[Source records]
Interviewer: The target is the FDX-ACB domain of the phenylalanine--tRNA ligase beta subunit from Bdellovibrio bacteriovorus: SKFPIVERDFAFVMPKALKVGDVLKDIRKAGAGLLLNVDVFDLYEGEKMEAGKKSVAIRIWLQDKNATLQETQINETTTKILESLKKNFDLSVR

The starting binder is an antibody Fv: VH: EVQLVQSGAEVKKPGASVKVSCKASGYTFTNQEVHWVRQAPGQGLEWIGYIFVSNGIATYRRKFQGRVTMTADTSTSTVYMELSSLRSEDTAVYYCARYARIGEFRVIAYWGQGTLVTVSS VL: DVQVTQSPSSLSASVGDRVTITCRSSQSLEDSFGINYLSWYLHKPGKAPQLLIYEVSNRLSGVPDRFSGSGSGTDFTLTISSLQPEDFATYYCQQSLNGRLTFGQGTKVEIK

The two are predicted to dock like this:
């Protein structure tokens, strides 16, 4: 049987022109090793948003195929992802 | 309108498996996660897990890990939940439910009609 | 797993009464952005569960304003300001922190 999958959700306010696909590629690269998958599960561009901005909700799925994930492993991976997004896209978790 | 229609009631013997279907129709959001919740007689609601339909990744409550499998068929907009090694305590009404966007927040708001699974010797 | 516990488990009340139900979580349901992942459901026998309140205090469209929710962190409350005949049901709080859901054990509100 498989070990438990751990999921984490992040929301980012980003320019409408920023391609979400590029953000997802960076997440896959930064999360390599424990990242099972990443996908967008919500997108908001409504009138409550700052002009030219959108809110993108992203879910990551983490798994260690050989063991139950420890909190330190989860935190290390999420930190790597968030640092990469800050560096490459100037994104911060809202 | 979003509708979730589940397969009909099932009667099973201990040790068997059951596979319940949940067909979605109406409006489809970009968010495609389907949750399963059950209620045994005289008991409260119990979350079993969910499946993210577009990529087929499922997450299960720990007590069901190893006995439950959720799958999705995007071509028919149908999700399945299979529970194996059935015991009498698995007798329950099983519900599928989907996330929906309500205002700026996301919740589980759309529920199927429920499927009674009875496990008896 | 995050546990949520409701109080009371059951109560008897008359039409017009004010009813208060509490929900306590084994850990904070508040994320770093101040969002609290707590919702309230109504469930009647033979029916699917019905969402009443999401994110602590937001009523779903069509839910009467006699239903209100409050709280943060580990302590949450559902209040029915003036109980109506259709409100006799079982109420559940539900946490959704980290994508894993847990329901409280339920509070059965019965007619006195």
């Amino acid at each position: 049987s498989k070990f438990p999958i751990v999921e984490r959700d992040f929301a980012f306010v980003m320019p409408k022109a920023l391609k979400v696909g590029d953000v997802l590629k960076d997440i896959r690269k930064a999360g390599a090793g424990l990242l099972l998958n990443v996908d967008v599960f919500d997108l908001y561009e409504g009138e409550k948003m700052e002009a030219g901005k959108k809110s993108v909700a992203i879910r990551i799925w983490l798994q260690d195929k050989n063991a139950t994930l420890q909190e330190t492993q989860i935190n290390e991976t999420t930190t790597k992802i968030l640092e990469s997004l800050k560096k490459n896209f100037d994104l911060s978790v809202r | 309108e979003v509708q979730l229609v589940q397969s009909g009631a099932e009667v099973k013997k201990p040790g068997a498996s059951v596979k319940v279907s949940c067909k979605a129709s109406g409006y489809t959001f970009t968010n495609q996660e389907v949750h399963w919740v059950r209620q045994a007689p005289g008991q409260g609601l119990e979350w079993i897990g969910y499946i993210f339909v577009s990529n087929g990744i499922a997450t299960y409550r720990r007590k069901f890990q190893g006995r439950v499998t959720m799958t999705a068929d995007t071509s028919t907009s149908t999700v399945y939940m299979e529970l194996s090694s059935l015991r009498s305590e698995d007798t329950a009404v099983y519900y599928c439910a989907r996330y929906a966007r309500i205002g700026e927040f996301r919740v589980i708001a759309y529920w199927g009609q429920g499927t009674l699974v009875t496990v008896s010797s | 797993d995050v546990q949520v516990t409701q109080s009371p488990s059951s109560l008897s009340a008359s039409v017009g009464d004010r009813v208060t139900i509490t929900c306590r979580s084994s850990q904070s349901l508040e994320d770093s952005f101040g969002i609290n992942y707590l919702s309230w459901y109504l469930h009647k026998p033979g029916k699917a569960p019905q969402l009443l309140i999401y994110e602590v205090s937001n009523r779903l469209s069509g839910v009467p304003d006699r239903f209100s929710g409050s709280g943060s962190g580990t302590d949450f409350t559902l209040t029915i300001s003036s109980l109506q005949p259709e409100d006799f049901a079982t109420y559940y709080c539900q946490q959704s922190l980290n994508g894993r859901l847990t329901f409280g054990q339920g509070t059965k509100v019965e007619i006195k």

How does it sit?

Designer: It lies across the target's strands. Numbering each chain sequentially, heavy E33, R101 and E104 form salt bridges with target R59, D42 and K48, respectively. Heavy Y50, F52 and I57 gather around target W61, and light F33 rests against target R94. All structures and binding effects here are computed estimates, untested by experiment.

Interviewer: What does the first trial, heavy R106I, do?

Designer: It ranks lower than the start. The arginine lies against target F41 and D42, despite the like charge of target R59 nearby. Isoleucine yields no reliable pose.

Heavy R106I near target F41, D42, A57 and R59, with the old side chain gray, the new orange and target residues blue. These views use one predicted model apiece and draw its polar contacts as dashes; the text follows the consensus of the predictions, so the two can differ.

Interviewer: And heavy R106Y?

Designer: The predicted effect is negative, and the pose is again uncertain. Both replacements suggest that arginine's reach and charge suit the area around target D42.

* Exercise brief: Above are the records; set each one down word for word.

* Reply:
Interviewer: The target is the FDX-ACB domain of the phenylalanine--tRNA ligase beta subunit from Bdellovibrio bacteriovorus: SKFPIVERDFAFVMPKALKVGDVLKDIRKAGAGLLLNVDVFDLYEGEKMEAGKKSVAIRIWLQDKNATLQETQINETTTKILESLKKNFDLSVR

The starting binder is an antibody Fv: VH: EVQLVQSGAEVKKPGASVKVSCKASGYTFTNQEVHWVRQAPGQGLEWIGYIFVSNGIATYRRKFQGRVTMTADTSTSTVYMELSSLRSEDTAVYYCARYARIGEFRVIAYWGQGTLVTVSS VL: DVQVTQSPSSLSASVGDRVTITCRSSQSLEDSFGINYLSWYLHKPGKAPQLLIYEVSNRLSGVPDRFSGSGSGTDFTLTISSLQPEDFATYYCQQSLNGRLTFGQGTKVEIK

The two are predicted to dock like this:
């Protein structure tokens, strides 16, 4: 049987022109090793948003195929992802 | 309108498996996660897990890990939940439910009609 | 797993009464952005569960304003300001922190 999958959700306010696909590629690269998958599960561009901005909700799925994930492993991976997004896209978790 | 229609009631013997279907129709959001919740007689609601339909990744409550499998068929907009090694305590009404966007927040708001699974010797 | 516990488990009340139900979580349901992942459901026998309140205090469209929710962190409350005949049901709080859901054990509100 498989070990438990751990999921984490992040929301980012980003320019409408920023391609979400590029953000997802960076997440896959930064999360390599424990990242099972990443996908967008919500997108908001409504009138409550700052002009030219959108809110993108992203879910990551983490798994260690050989063991139950420890909190330190989860935190290390999420930190790597968030640092990469800050560096490459100037994104911060809202 | 979003509708979730589940397969009909099932009667099973201990040790068997059951596979319940949940067909979605109406409006489809970009968010495609389907949750399963059950209620045994005289008991409260119990979350079993969910499946993210577009990529087929499922997450299960720990007590069901190893006995439950959720799958999705995007071509028919149908999700399945299979529970194996059935015991009498698995007798329950099983519900599928989907996330929906309500205002700026996301919740589980759309529920199927429920499927009674009875496990008896 | 995050546990949520409701109080009371059951109560008897008359039409017009004010009813208060509490929900306590084994850990904070508040994320770093101040969002609290707590919702309230109504469930009647033979029916699917019905969402009443999401994110602590937001009523779903069509839910009467006699239903209100409050709280943060580990302590949450559902209040029915003036109980109506259709409100006799079982109420559940539900946490959704980290994508894993847990329901409280339920509070059965019965007619006195």
């Amino acid at each position: 049987s498989k070990f438990p999958i751990v999921e984490r959700d992040f929301a980012f306010v980003m320019p409408k022109a920023l391609k979400v696909g590029d953000v997802l590629k960076d997440i896959r690269k930064a999360g390599a090793g424990l990242l099972l998958n990443v996908d967008v599960f919500d997108l908001y561009e409504g009138e409550k948003m700052e002009a030219g901005k959108k809110s993108v909700a992203i879910r990551i799925w983490l798994q260690d195929k050989n063991a139950t994930l420890q909190e330190t492993q989860i935190n290390e991976t999420t930190t790597k992802i968030l640092e990469s997004l800050k560096k490459n896209f100037d994104l911060s978790v809202r | 309108e979003v509708q979730l229609v589940q397969s009909g009631a099932e009667v099973k013997k201990p040790g068997a498996s059951v596979k319940v279907s949940c067909k979605a129709s109406g409006y489809t959001f970009t968010n495609q996660e389907v949750h399963w919740v059950r209620q045994a007689p005289g008991q409260g609601l119990e979350w079993i897990g969910y499946i993210f339909v577009s990529n087929g990744i499922a997450t299960y409550r720990r007590k069901f890990q190893g006995r439950v499998t959720m799958t999705a068929d995007t071509s028919t907009s149908t999700v399945y939940m299979e529970l194996s090694s059935l015991r009498s305590e698995d007798t329950a009404v099983y519900y599928c439910a989907r996330y929906a966007r309500i205002g700026e927040f996301r919740v589980i708001a759309y529920w199927g009609q429920g499927t009674l699974v009875t496990v008896s010797s | 797993d995050v546990q949520v516990t409701q109080s009371p488990s059951s109560l008897s009340a008359s039409v017009g009464d004010r009813v208060t139900i509490t929900c306590r979580s084994s850990q904070s349901l508040e994320d770093s952005f101040g969002i609290n992942y707590l919702s309230w459901y109504l469930h009647k026998p033979g029916k699917a569960p019905q969402l009443l309140i999401y994110e602590v205090s937001n009523r779903l469209s069509g839910v009467p304003d006699r239903f209100s929710g409050s709280g943060s962190g580990t302590d949450f409350t559902l209040t029915i300001s003036s109980l109506q005949p259709e409100d006799f049901a079982t109420y559940y709080c539900q946490q959704s922190l980290n994508g894993r859901l847990t329901f409280g054990q339920g509070t059965k509100v019965e007619i006195k």

How does it sit?

Designer: It lies across the target's strands. Numbering each chain sequentially, heavy E33, R101 and E104 form salt bridges with target R59, D42 and K48, respectively. Heavy Y50, F52 and I57 gather around target W61, and light F33 rests against target R94. All structures and binding effects here are computed estimates, untested by experiment.

Interviewer: What does the first trial, heavy R106I, do?

Designer: It ranks lower than the start. The arginine lies against target F41 and D42, despite the like charge of target R59 nearby. Isoleucine yields no reliable pose.

Heavy R106I near target F41, D42, A57 and R59, with the old side chain gray, the new orange and target residues blue. These views use one predicted model apiece and draw its polar contacts as dashes; the text follows the consensus of the predictions, so the two can differ.

Interviewer: And heavy R106Y?

Designer: The predicted effect is negative, and the pose is again uncertain. Both replacements suggest that arginine's reach and charge suit the area around target D42.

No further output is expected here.